---------- Supplied data

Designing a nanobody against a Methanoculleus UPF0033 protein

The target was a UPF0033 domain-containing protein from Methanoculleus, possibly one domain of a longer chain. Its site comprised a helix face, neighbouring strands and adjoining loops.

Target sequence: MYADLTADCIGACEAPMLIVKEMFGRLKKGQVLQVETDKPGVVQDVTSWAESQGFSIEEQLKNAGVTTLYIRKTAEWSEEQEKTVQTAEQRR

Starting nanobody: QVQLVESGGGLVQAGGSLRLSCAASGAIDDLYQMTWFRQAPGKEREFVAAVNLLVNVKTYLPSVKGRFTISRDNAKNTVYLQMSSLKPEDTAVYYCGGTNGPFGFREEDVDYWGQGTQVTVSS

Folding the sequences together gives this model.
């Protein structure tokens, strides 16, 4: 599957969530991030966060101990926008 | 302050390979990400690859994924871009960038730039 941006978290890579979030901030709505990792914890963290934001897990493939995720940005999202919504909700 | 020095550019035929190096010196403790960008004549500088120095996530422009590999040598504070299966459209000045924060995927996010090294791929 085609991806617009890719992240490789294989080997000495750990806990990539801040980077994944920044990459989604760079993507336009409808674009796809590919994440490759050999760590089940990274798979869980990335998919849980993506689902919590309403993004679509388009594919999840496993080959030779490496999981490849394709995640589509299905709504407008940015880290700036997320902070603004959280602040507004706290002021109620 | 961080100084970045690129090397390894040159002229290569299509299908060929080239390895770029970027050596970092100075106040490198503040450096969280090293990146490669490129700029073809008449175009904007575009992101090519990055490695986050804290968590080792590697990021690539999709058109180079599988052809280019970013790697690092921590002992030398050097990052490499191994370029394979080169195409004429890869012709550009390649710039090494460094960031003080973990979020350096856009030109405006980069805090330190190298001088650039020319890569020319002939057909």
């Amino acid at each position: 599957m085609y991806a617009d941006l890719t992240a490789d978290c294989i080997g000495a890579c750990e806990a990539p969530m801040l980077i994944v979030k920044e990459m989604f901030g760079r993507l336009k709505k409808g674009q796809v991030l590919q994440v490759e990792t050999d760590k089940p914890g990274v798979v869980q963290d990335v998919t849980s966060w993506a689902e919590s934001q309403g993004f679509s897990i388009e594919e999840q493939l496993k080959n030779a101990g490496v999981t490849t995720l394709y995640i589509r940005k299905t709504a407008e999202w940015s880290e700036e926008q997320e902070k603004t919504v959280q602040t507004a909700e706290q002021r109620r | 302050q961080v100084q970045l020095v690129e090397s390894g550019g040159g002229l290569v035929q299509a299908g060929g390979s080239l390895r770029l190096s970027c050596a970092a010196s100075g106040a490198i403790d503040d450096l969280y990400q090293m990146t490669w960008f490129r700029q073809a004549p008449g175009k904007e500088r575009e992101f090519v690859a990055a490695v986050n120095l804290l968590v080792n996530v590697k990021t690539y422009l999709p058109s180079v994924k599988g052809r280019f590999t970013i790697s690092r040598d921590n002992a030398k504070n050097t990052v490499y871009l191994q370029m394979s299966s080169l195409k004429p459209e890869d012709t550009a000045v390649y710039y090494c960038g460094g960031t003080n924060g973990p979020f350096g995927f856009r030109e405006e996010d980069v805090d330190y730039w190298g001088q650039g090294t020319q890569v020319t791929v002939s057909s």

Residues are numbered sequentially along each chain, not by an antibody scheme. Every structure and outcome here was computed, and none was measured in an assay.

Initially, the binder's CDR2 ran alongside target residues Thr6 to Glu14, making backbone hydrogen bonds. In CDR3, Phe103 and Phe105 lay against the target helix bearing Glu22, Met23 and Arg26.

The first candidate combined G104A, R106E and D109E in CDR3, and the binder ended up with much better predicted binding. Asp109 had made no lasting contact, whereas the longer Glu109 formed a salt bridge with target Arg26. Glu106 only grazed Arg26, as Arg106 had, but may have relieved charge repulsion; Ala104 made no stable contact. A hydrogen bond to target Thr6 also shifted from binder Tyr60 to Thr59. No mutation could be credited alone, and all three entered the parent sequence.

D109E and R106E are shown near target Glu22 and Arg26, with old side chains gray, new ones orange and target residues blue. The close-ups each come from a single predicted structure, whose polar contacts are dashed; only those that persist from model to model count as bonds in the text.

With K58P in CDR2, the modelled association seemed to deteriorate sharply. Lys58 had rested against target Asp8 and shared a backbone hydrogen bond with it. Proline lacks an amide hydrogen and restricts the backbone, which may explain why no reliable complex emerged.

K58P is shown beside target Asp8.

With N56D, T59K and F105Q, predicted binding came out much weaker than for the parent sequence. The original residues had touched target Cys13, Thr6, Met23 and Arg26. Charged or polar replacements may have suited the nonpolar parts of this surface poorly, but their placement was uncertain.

--------------------
---------- Supplied data

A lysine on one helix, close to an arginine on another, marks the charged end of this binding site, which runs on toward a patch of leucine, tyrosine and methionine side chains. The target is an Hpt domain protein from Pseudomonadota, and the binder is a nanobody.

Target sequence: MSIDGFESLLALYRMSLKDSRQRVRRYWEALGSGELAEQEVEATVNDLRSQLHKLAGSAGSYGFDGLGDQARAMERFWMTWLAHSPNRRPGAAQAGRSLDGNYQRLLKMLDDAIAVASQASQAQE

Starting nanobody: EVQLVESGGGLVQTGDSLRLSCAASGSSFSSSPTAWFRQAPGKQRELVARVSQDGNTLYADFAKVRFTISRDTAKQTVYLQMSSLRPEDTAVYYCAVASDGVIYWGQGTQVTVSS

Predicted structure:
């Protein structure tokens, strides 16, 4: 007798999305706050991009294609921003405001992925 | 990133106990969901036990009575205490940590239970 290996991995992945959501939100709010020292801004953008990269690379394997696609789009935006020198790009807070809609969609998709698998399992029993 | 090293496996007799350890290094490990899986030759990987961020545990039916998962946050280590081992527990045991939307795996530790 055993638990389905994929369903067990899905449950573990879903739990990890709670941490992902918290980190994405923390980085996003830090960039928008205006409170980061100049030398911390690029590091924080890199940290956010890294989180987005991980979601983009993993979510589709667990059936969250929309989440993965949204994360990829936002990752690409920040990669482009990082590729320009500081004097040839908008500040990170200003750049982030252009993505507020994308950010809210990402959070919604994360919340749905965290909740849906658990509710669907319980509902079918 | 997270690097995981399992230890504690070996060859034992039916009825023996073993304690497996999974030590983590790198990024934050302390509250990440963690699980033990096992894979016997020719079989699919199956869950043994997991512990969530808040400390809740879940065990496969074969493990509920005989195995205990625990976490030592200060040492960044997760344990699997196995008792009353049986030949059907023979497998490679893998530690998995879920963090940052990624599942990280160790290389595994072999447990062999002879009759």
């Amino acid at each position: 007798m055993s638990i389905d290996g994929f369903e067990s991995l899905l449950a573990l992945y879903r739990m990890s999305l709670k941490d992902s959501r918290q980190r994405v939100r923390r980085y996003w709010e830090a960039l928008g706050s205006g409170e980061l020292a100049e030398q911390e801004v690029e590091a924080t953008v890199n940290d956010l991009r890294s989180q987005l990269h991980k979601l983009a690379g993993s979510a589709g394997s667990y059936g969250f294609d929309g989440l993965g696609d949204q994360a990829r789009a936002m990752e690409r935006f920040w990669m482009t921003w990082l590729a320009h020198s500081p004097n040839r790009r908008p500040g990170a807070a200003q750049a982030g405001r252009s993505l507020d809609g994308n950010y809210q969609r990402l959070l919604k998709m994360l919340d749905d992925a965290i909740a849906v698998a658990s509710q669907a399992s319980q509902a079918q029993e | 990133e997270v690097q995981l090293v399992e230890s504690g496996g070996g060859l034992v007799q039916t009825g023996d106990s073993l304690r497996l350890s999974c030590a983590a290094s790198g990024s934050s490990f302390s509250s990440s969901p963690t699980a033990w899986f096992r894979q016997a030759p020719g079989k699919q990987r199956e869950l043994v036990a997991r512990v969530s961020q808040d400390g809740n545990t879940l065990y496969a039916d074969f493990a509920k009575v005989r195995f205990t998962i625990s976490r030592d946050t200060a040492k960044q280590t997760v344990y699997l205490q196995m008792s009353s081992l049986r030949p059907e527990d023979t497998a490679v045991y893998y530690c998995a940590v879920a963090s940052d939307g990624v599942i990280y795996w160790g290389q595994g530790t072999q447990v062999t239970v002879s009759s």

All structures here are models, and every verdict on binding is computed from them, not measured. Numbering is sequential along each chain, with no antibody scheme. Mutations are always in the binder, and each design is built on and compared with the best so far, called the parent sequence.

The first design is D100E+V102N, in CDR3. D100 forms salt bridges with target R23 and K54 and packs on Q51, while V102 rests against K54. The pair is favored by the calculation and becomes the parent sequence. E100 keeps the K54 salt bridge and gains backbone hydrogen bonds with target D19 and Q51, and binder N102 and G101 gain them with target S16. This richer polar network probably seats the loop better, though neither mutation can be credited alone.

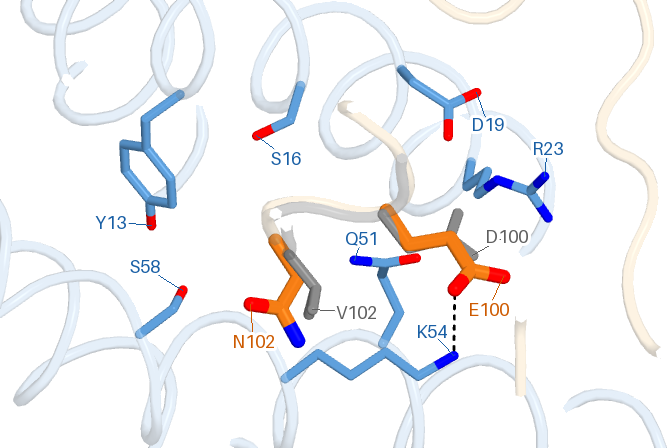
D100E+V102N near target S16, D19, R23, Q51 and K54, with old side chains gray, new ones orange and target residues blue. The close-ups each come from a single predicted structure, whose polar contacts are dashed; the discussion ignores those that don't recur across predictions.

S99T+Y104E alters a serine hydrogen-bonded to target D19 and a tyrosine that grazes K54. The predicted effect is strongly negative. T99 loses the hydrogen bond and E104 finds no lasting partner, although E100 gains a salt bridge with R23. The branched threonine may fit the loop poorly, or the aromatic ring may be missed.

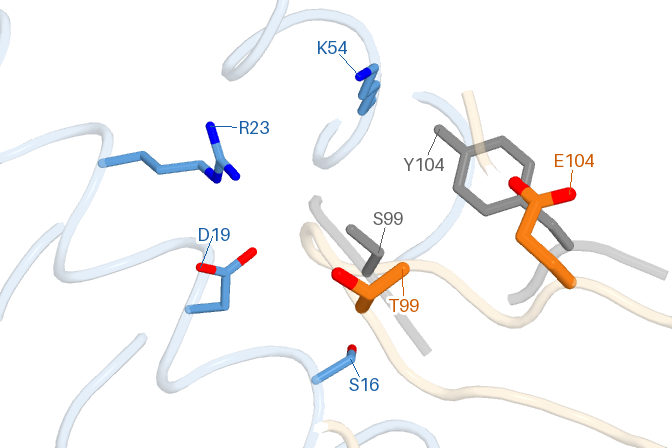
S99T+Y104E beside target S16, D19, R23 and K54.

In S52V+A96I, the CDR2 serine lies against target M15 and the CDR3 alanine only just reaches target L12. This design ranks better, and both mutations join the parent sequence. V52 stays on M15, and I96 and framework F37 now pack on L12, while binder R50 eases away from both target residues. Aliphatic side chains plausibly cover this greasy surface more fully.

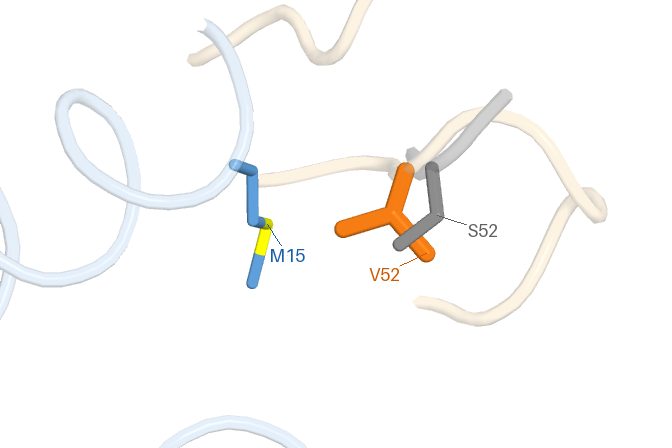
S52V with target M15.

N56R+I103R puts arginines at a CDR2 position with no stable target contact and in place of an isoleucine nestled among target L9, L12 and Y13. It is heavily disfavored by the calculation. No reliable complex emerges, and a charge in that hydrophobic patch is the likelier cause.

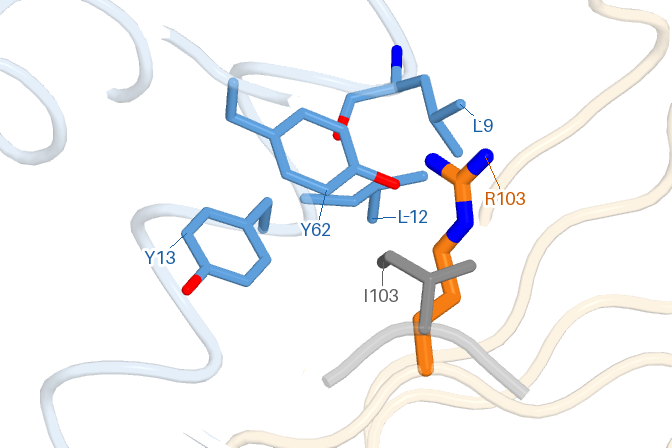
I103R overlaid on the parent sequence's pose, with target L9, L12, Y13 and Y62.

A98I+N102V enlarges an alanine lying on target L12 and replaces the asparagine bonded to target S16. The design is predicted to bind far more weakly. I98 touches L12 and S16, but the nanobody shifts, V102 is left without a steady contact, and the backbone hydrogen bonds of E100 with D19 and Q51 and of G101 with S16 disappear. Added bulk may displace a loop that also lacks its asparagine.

--------------------
---------- Supplied data

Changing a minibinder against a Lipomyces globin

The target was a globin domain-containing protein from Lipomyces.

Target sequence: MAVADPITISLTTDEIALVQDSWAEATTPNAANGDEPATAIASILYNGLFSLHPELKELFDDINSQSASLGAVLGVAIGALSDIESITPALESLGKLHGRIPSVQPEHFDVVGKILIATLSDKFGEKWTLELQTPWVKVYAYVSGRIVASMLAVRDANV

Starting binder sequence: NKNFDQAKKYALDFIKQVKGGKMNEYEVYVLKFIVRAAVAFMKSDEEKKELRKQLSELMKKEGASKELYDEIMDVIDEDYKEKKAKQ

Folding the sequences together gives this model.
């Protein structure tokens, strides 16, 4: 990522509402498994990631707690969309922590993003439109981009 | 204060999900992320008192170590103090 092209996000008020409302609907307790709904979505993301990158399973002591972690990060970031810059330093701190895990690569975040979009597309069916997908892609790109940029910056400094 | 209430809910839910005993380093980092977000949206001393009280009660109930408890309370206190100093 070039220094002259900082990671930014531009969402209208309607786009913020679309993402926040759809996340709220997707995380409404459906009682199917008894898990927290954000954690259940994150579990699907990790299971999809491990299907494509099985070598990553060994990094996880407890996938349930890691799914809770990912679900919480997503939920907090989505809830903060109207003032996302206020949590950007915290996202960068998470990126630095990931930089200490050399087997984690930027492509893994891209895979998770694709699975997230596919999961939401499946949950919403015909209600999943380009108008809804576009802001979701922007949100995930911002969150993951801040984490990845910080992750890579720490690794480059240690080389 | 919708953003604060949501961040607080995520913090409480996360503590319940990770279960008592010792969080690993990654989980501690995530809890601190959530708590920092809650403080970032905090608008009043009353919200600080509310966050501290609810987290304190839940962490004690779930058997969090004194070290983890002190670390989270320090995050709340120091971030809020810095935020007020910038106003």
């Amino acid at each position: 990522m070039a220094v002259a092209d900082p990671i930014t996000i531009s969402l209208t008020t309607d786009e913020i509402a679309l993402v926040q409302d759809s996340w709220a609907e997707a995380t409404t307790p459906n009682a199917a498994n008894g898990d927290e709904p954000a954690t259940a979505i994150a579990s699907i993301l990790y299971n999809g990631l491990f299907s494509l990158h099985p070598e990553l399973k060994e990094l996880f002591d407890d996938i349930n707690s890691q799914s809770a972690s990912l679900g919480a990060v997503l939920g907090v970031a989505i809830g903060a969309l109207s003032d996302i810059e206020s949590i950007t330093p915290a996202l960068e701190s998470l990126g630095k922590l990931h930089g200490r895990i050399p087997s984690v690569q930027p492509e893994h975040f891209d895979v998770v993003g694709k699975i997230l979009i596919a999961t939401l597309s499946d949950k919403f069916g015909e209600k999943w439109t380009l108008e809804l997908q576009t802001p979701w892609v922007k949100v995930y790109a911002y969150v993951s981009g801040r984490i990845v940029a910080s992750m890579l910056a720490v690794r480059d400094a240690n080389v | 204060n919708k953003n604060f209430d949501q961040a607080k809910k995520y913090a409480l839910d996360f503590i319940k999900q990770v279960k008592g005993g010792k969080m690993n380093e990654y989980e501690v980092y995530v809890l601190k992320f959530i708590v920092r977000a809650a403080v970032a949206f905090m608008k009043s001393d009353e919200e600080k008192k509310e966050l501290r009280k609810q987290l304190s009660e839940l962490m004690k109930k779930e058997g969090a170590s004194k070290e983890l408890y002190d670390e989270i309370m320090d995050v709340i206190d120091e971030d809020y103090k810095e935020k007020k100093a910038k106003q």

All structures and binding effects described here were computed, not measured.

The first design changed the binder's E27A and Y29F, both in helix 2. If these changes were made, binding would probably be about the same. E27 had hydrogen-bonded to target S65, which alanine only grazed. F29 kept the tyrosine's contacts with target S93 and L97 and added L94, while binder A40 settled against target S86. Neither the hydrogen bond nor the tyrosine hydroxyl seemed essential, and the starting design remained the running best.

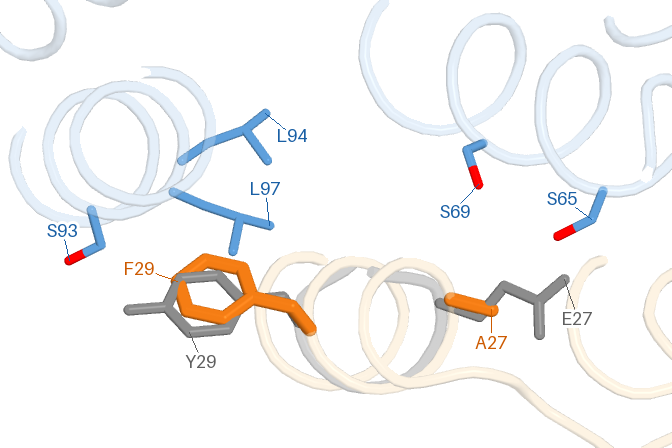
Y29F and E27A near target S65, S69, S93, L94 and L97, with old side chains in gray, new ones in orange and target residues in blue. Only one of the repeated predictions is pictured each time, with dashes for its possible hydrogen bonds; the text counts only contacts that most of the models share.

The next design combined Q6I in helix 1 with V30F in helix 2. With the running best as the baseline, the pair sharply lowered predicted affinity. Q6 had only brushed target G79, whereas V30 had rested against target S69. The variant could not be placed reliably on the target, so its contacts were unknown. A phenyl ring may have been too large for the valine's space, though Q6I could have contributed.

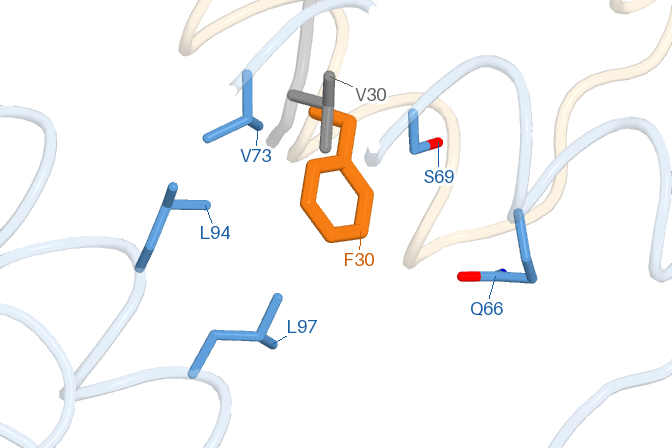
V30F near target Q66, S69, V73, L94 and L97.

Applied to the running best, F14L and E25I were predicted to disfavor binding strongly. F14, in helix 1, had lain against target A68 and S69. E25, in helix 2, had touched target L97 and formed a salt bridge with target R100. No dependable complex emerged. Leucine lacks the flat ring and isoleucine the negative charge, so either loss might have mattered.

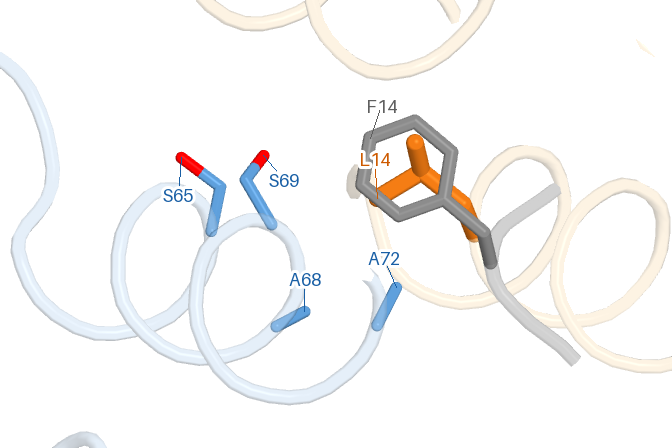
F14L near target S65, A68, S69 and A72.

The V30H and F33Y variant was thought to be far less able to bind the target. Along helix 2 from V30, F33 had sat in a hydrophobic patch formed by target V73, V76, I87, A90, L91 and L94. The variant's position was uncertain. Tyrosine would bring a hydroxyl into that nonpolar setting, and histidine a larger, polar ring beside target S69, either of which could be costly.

--------------------

* **What is being asked**
Using the entries above, return exactly the lines from the line with "Designing a nanobody" to the line with "The target was a UPF0033", counting both of those lines.

* **Exercise result**
Designing a nanobody against a Methanoculleus UPF0033 protein

The target was a UPF0033 domain-containing protein from Methanoculleus, possibly one domain of a longer chain. Its site comprised a helix face, neighbouring strands and adjoining loops.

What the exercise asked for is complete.